Early Saturday afternoon, a resident who lives about a half-mile south of the gray house and did not want to reveal his name said he heard a rumor that the home had been used in the past as a hangout for Hells Angels motorcycle gang members, but that they had never bothered him.
YCSO detectives and many other law enforcement agencies, including the Arizona Department of Public Safety (DPS) and Chino Valley police, stationed themselves at the scene of the gray home and another residence at the intersection of Road 4 North and Yuma Drive.
In the early afternoon, a DPS helicopter could be seen circling the perimeter of the gray home, presumably in search of suspects.
A woman who lives on the corner of Yuma and Pheasant Place, but did not release her name, said she called 911 between 11:30 a.m. and 12:30 p.m. after she saw suspicious behavior near her home on Yuma.
She said she saw two men on motorcycles, although one of them did not seem to know how to ride, traveling on Yuma. Moments later, she said she witnessed a black SUV driving backwards after the bikers.
Once the struggling rider was able to get his bike going, she said he then stopped because he saw his buddies drive by in a white four-door Chevy truck.
"He said, 'Somebody just stole my bike. Give me a gun,' " she said.
She added that she then ran into her house to call 911 and later heard four gunshots.
A half-mile away from the gray home, a silver Dodge Durango was parked off a side road, and witnesses at the scene say it had been stopped on suspicion of being involved in a felony, and there were three to four men inside. As of late Saturday afternoon, a buck knife lay in the gravel in front of the vacated truck, which had two of its doors still open and nearly a full bottle of Dr. Pepper lying on the road next to the passenger side.
The woman witness said she saw red-shirted, black-vested men in the Durango.

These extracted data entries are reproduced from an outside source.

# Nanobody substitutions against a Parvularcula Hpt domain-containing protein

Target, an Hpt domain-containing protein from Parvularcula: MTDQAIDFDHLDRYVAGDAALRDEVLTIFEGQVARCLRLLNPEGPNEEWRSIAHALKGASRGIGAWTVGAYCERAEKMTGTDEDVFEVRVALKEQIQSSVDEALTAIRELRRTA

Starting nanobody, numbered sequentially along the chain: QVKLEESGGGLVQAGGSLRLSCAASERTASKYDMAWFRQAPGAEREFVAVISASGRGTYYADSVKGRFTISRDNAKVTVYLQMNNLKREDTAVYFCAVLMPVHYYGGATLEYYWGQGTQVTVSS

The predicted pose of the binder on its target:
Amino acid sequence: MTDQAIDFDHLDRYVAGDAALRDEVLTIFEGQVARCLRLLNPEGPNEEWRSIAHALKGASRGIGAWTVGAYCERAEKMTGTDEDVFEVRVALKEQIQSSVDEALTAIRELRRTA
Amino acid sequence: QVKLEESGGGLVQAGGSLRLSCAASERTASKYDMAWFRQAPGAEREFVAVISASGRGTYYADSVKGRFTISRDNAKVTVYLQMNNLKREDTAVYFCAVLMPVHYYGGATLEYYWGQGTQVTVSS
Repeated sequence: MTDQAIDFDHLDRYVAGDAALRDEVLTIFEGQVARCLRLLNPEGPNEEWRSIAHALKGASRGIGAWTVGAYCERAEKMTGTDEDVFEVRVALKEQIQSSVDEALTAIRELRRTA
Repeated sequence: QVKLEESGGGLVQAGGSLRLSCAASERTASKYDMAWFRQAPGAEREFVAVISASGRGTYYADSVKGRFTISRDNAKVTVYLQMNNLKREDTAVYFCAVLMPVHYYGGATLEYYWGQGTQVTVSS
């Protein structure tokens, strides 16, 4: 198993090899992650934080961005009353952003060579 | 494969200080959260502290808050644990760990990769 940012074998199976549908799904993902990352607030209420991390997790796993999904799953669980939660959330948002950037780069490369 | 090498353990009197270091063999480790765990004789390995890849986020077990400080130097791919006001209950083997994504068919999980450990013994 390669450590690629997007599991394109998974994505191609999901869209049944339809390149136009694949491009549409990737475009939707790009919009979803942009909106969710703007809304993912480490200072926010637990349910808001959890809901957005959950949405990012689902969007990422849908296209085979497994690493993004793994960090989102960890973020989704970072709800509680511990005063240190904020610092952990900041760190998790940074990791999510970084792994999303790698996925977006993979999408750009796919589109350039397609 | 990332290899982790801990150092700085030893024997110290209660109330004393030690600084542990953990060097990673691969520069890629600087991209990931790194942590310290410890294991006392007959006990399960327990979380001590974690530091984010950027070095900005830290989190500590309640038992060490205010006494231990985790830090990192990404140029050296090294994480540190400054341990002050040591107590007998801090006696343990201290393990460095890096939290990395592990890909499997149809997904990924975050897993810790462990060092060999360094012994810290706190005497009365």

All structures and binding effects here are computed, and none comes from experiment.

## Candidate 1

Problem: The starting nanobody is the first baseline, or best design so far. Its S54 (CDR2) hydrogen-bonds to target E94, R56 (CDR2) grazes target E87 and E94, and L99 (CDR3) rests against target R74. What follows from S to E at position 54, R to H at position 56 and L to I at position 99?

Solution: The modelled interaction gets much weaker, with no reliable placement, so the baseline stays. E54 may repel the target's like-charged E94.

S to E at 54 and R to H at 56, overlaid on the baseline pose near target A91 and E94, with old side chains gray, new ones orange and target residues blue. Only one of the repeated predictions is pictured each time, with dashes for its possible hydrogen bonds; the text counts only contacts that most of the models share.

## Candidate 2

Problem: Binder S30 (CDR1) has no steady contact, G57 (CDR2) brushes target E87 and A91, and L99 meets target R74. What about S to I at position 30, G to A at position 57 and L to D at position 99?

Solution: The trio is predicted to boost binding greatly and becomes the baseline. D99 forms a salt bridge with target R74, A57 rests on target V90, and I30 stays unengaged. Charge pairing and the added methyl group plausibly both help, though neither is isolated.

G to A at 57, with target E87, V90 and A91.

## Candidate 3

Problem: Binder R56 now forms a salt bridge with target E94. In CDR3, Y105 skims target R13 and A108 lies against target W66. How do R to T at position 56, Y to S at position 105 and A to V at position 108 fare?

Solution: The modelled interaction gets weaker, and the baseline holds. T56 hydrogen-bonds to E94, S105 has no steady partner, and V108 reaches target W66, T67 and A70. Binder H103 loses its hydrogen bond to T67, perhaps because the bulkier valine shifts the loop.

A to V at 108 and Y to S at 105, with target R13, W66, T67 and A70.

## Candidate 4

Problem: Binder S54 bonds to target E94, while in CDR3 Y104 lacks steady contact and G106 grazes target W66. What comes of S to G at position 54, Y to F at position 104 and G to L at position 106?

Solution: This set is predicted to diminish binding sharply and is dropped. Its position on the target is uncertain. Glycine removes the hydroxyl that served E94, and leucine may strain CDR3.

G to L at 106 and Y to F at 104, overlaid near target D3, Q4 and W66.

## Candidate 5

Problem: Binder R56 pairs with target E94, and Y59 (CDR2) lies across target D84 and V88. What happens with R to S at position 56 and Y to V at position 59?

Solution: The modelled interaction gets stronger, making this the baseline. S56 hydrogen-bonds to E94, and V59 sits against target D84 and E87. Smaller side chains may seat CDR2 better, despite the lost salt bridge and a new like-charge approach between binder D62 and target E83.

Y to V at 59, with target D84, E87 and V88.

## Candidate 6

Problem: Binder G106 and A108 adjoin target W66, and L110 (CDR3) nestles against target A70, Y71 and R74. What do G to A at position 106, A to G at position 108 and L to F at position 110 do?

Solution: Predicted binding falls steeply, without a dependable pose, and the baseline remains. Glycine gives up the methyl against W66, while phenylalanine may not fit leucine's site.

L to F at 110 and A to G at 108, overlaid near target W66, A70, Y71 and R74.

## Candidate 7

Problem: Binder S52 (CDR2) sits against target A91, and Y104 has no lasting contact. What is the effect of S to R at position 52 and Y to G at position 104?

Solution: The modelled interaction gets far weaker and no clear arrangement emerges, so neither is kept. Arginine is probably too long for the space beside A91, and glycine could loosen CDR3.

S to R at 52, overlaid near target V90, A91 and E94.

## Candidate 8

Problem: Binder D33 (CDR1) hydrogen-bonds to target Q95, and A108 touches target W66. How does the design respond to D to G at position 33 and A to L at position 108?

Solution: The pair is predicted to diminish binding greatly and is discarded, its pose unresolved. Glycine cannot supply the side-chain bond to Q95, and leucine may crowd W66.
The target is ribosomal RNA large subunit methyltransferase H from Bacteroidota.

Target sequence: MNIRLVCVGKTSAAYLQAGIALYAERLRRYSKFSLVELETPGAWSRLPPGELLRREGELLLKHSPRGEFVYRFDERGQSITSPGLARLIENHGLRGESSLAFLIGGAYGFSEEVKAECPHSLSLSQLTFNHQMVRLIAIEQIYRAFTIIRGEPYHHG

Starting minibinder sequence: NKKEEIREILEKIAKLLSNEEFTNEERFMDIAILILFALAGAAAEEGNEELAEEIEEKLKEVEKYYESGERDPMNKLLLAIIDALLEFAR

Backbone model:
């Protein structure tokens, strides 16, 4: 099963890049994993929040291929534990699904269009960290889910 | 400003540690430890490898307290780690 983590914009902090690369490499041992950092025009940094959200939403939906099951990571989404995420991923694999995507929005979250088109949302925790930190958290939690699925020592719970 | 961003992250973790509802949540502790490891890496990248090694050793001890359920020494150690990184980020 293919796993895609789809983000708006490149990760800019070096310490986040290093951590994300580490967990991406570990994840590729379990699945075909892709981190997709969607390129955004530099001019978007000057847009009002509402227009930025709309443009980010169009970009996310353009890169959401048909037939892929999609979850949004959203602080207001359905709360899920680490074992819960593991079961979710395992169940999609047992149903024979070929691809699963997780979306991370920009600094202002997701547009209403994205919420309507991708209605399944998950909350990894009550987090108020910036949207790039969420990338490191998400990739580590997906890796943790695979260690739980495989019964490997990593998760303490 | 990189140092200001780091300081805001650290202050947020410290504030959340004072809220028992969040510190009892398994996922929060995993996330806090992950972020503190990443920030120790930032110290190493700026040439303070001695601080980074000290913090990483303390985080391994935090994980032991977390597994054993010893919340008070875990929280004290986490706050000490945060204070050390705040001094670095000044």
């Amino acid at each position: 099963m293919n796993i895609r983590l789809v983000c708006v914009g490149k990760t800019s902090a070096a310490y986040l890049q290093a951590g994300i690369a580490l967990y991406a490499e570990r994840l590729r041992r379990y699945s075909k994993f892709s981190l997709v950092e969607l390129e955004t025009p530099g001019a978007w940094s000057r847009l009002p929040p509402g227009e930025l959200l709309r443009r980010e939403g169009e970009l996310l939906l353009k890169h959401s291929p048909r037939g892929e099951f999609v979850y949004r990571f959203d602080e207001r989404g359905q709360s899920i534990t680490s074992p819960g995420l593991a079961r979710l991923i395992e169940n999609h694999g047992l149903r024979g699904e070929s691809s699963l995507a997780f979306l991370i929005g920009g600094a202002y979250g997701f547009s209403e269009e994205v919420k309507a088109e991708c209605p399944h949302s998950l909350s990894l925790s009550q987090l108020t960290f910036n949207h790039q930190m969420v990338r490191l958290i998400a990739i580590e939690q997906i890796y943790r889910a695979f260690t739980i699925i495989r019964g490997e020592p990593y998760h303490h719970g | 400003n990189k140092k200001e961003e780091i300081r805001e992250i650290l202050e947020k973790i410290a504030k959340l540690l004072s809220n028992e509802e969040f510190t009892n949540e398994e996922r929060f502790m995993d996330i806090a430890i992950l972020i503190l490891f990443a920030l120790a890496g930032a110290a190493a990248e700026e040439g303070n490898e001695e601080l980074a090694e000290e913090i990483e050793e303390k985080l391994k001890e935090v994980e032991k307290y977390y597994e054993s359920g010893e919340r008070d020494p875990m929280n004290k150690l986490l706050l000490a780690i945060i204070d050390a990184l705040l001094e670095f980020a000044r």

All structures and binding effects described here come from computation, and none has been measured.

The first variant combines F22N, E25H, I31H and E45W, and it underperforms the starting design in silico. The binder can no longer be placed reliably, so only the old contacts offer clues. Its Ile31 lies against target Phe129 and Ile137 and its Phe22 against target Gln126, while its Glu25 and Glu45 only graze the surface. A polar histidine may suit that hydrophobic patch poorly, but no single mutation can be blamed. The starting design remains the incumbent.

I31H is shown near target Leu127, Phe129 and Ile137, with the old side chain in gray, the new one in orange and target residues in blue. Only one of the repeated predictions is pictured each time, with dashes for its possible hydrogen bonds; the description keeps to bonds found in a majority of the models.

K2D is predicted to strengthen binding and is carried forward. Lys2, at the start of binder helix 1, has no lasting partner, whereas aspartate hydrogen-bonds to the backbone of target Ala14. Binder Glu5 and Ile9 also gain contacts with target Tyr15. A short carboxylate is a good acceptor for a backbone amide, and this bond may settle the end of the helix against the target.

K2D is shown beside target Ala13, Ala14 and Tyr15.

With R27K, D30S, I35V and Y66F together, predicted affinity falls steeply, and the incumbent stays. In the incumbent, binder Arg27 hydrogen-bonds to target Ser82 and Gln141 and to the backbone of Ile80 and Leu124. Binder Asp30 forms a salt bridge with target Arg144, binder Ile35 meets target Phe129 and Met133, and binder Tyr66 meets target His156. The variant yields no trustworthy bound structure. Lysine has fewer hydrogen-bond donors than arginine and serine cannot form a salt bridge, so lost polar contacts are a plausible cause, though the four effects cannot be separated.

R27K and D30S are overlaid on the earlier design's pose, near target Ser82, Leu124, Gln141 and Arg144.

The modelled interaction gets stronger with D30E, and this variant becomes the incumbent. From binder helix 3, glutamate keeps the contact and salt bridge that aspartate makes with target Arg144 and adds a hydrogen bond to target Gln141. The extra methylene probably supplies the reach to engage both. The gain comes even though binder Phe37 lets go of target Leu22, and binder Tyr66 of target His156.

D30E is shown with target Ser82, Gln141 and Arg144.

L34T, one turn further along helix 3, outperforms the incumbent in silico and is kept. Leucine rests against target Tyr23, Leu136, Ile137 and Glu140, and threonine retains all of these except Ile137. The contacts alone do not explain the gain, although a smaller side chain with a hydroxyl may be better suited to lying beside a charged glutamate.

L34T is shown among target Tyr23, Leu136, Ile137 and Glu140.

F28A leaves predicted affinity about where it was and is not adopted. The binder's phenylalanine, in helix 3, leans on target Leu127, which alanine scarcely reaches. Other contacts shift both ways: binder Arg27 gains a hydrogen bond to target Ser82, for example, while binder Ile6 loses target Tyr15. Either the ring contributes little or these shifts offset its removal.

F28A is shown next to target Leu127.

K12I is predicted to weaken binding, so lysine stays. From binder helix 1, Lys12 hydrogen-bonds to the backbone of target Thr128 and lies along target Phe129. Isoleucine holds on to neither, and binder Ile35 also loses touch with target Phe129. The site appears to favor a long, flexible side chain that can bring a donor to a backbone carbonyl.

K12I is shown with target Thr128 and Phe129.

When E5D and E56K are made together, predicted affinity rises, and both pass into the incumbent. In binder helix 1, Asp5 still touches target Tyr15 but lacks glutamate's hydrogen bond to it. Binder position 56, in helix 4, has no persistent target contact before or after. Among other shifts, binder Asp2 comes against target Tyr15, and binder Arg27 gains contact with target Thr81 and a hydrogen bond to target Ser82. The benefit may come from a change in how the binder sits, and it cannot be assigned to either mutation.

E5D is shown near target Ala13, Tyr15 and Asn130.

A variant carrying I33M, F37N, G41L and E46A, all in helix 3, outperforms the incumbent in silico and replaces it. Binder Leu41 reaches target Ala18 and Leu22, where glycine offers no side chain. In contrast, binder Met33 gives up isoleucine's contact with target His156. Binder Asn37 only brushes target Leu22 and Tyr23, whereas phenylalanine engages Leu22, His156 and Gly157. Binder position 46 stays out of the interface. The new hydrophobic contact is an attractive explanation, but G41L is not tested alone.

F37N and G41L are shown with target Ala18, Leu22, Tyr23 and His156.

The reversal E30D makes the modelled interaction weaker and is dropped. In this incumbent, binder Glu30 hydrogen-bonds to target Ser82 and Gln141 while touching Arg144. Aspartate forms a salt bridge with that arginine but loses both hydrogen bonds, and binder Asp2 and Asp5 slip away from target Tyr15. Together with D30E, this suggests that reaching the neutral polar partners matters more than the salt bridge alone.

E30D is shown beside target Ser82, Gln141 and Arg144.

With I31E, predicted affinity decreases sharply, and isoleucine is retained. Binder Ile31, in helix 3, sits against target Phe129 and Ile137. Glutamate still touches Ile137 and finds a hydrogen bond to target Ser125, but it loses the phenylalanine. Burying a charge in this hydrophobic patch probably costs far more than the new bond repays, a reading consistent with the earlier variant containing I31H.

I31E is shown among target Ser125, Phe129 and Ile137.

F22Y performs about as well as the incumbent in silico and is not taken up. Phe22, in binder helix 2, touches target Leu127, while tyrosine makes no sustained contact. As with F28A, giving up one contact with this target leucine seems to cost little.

Earlier in the morning, at about 9:30 a.m., the woman said she had taken a walk past the gray house and described it as calm. But she saw bikers riding in and out at the intersection of Road 4 North and Yuma who were not wearing gang-affiliated motorcycle jackets.
"If there was a rival gang, it slipped in real quiet," she said.
A longtime resident on Pheasant Place, who also did not give his name, said he could hear motorcycles going "pretty fast" up and down Yuma Drive late Saturday morning. He said some of the bikers went toward the gray house. Moments later, he heard multiple gunshots from handguns.
From a distance, the witness said he could see that one man had gotten shot "in the gut." He added that two men on motorcycles later took off on foot while other bikers rode north on Yuma.
The witness said he heard several rounds of gunshots over a two- to three-minute period. Police later told him to stay inside his house.
"I thought people were in the house, but there were just motorcycle people," he said. "So many rounds were fired, it was unbelievable. It sounded like handguns - pow, pow, pow."
The man said he thinks the Hells Angels got into a fight with another group of riders that he did not recognize.
Another longtime resident in the neighborhood, a man who also did not to give his name, said the Hells Angels had a presence at the gray house dating back to the late 1990s and would throw parties.
But he added that for the past five years, the home and the neighborhood had been quiet - until Saturday. The female witness concurred, saying that an older man on oxygen was living there and had spoken to her often.
In December, a DPS spokesman said an ongoing power struggle in northwestern Arizona between the Vagos and Hells Angels motorcycle clubs has led to a series of violent assaults. It is unclear whether this incident is related to those.
D'Evelyn said YCSO expects to release more information about Saturday's incident sometime today.